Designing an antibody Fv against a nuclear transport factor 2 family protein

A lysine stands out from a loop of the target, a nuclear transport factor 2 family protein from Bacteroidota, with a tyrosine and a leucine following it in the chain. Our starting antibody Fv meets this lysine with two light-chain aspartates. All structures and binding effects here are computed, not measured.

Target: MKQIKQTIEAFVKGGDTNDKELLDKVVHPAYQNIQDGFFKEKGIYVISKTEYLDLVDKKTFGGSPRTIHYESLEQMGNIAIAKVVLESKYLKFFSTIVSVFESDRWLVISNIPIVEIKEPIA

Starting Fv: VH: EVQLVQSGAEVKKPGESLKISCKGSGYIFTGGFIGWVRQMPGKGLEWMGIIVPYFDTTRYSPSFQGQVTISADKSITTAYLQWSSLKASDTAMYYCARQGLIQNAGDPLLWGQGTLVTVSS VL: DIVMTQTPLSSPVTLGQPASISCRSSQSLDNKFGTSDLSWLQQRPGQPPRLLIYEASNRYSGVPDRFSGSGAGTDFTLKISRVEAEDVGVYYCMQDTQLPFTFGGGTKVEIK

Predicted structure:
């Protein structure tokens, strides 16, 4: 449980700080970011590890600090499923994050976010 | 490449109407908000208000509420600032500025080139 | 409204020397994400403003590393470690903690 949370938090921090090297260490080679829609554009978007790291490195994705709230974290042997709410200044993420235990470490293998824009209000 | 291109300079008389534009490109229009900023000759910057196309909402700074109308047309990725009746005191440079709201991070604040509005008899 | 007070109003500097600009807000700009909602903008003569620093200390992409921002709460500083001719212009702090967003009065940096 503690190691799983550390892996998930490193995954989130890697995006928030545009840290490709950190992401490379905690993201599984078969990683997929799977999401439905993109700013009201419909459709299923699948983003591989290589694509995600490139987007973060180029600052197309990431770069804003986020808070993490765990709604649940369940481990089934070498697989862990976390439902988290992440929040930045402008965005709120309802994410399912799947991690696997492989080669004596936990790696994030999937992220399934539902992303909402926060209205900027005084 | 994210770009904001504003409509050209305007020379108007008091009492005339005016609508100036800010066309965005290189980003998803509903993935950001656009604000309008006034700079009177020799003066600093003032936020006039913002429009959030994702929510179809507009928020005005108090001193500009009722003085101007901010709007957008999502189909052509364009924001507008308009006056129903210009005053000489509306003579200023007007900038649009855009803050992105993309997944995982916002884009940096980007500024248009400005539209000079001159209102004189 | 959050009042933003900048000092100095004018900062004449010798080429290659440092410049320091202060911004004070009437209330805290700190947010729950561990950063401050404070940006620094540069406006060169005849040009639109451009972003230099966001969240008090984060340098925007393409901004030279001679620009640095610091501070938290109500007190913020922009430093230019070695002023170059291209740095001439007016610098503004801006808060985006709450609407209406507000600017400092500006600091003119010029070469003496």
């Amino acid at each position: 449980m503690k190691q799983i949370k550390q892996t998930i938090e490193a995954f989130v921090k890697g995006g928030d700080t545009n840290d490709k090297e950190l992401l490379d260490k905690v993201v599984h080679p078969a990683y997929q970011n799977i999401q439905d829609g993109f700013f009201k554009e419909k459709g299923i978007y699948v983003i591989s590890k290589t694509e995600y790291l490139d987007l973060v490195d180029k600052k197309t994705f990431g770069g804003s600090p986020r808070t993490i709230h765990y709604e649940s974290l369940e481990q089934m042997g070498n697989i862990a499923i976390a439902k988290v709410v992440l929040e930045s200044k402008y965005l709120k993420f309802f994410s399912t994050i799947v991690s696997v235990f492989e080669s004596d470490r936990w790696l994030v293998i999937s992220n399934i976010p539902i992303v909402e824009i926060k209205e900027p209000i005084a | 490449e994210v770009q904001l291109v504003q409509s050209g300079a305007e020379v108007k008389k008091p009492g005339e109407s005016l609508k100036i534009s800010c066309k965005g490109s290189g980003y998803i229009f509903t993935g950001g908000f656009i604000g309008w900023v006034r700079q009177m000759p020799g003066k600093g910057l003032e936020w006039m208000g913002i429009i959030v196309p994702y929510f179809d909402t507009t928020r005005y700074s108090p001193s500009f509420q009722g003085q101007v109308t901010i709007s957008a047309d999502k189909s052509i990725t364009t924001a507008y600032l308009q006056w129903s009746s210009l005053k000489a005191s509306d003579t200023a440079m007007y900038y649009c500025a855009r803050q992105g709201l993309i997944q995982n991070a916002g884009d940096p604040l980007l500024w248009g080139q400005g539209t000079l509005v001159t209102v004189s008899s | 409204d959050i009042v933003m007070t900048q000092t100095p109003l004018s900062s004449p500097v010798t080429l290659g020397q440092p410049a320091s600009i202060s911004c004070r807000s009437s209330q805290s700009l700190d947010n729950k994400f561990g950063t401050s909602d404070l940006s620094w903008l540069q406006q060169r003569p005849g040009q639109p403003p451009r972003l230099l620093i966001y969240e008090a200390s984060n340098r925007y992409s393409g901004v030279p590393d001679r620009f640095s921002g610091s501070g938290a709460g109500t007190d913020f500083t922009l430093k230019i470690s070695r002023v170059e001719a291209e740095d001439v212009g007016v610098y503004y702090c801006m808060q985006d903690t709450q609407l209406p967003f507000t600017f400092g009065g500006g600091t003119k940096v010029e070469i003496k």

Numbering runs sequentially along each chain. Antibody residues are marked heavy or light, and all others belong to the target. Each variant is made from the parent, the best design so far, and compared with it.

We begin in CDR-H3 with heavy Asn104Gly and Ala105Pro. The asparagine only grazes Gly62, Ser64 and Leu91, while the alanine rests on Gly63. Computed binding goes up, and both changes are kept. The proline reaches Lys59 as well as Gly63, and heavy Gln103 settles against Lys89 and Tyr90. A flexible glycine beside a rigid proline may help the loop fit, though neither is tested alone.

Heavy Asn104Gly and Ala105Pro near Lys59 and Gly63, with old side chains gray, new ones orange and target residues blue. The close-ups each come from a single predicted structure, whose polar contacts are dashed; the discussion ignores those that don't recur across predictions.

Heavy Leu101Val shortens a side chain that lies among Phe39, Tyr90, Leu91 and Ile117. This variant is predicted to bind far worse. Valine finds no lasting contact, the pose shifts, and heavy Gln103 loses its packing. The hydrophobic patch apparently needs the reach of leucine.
◆ ◆ ◆
→ Action item:
All of the entries should be output exactly as they appear above.

→ Answer box:
Designing an antibody Fv against a nuclear transport factor 2 family protein

A lysine stands out from a loop of the target, a nuclear transport factor 2 family protein from Bacteroidota, with a tyrosine and a leucine following it in the chain. Our starting antibody Fv meets this lysine with two light-chain aspartates. All structures and binding effects here are computed, not measured.

Target: MKQIKQTIEAFVKGGDTNDKELLDKVVHPAYQNIQDGFFKEKGIYVISKTEYLDLVDKKTFGGSPRTIHYESLEQMGNIAIAKVVLESKYLKFFSTIVSVFESDRWLVISNIPIVEIKEPIA

Starting Fv: VH: EVQLVQSGAEVKKPGESLKISCKGSGYIFTGGFIGWVRQMPGKGLEWMGIIVPYFDTTRYSPSFQGQVTISADKSITTAYLQWSSLKASDTAMYYCARQGLIQNAGDPLLWGQGTLVTVSS VL: DIVMTQTPLSSPVTLGQPASISCRSSQSLDNKFGTSDLSWLQQRPGQPPRLLIYEASNRYSGVPDRFSGSGAGTDFTLKISRVEAEDVGVYYCMQDTQLPFTFGGGTKVEIK

Predicted structure:
């Protein structure tokens, strides 16, 4: 449980700080970011590890600090499923994050976010 | 490449109407908000208000509420600032500025080139 | 409204020397994400403003590393470690903690 949370938090921090090297260490080679829609554009978007790291490195994705709230974290042997709410200044993420235990470490293998824009209000 | 291109300079008389534009490109229009900023000759910057196309909402700074109308047309990725009746005191440079709201991070604040509005008899 | 007070109003500097600009807000700009909602903008003569620093200390992409921002709460500083001719212009702090967003009065940096 503690190691799983550390892996998930490193995954989130890697995006928030545009840290490709950190992401490379905690993201599984078969990683997929799977999401439905993109700013009201419909459709299923699948983003591989290589694509995600490139987007973060180029600052197309990431770069804003986020808070993490765990709604649940369940481990089934070498697989862990976390439902988290992440929040930045402008965005709120309802994410399912799947991690696997492989080669004596936990790696994030999937992220399934539902992303909402926060209205900027005084 | 994210770009904001504003409509050209305007020379108007008091009492005339005016609508100036800010066309965005290189980003998803509903993935950001656009604000309008006034700079009177020799003066600093003032936020006039913002429009959030994702929510179809507009928020005005108090001193500009009722003085101007901010709007957008999502189909052509364009924001507008308009006056129903210009005053000489509306003579200023007007900038649009855009803050992105993309997944995982916002884009940096980007500024248009400005539209000079001159209102004189 | 959050009042933003900048000092100095004018900062004449010798080429290659440092410049320091202060911004004070009437209330805290700190947010729950561990950063401050404070940006620094540069406006060169005849040009639109451009972003230099966001969240008090984060340098925007393409901004030279001679620009640095610091501070938290109500007190913020922009430093230019070695002023170059291209740095001439007016610098503004801006808060985006709450609407209406507000600017400092500006600091003119010029070469003496």
């Amino acid at each position: 449980m503690k190691q799983i949370k550390q892996t998930i938090e490193a995954f989130v921090k890697g995006g928030d700080t545009n840290d490709k090297e950190l992401l490379d260490k905690v993201v599984h080679p078969a990683y997929q970011n799977i999401q439905d829609g993109f700013f009201k554009e419909k459709g299923i978007y699948v983003i591989s590890k290589t694509e995600y790291l490139d987007l973060v490195d180029k600052k197309t994705f990431g770069g804003s600090p986020r808070t993490i709230h765990y709604e649940s974290l369940e481990q089934m042997g070498n697989i862990a499923i976390a439902k988290v709410v992440l929040e930045s200044k402008y965005l709120k993420f309802f994410s399912t994050i799947v991690s696997v235990f492989e080669s004596d470490r936990w790696l994030v293998i999937s992220n399934i976010p539902i992303v909402e824009i926060k209205e900027p209000i005084a | 490449e994210v770009q904001l291109v504003q409509s050209g300079a305007e020379v108007k008389k008091p009492g005339e109407s005016l609508k100036i534009s800010c066309k965005g490109s290189g980003y998803i229009f509903t993935g950001g908000f656009i604000g309008w900023v006034r700079q009177m000759p020799g003066k600093g910057l003032e936020w006039m208000g913002i429009i959030v196309p994702y929510f179809d909402t507009t928020r005005y700074s108090p001193s500009f509420q009722g003085q101007v109308t901010i709007s957008a047309d999502k189909s052509i990725t364009t924001a507008y600032l308009q006056w129903s009746s210009l005053k000489a005191s509306d003579t200023a440079m007007y900038y649009c500025a855009r803050q992105g709201l993309i997944q995982n991070a916002g884009d940096p604040l980007l500024w248009g080139q400005g539209t000079l509005v001159t209102v004189s008899s | 409204d959050i009042v933003m007070t900048q000092t100095p109003l004018s900062s004449p500097v010798t080429l290659g020397q440092p410049a320091s600009i202060s911004c004070r807000s009437s209330q805290s700009l700190d947010n729950k994400f561990g950063t401050s909602d404070l940006s620094w903008l540069q406006q060169r003569p005849g040009q639109p403003p451009r972003l230099l620093i966001y969240e008090a200390s984060n340098r925007y992409s393409g901004v030279p590393d001679r620009f640095s921002g610091s501070g938290a709460g109500t007190d913020f500083t922009l430093k230019i470690s070695r002023v170059e001719a291209e740095d001439v212009g007016v610098y503004y702090c801006m808060q985006d903690t709450q609407l209406p967003f507000t600017f400092g009065g500006g600091t003119k940096v010029e070469i003496k």

Numbering runs sequentially along each chain. Antibody residues are marked heavy or light, and all others belong to the target. Each variant is made from the parent, the best design so far, and compared with it.

We begin in CDR-H3 with heavy Asn104Gly and Ala105Pro. The asparagine only grazes Gly62, Ser64 and Leu91, while the alanine rests on Gly63. Computed binding goes up, and both changes are kept. The proline reaches Lys59 as well as Gly63, and heavy Gln103 settles against Lys89 and Tyr90. A flexible glycine beside a rigid proline may help the loop fit, though neither is tested alone.

Heavy Asn104Gly and Ala105Pro near Lys59 and Gly63, with old side chains gray, new ones orange and target residues blue. The close-ups each come from a single predicted structure, whose polar contacts are dashed; the discussion ignores those that don't recur across predictions.

Heavy Leu101Val shortens a side chain that lies among Phe39, Tyr90, Leu91 and Ile117. This variant is predicted to bind far worse. Valine finds no lasting contact, the pose shifts, and heavy Gln103 loses its packing. The hydrophobic patch apparently needs the reach of leucine.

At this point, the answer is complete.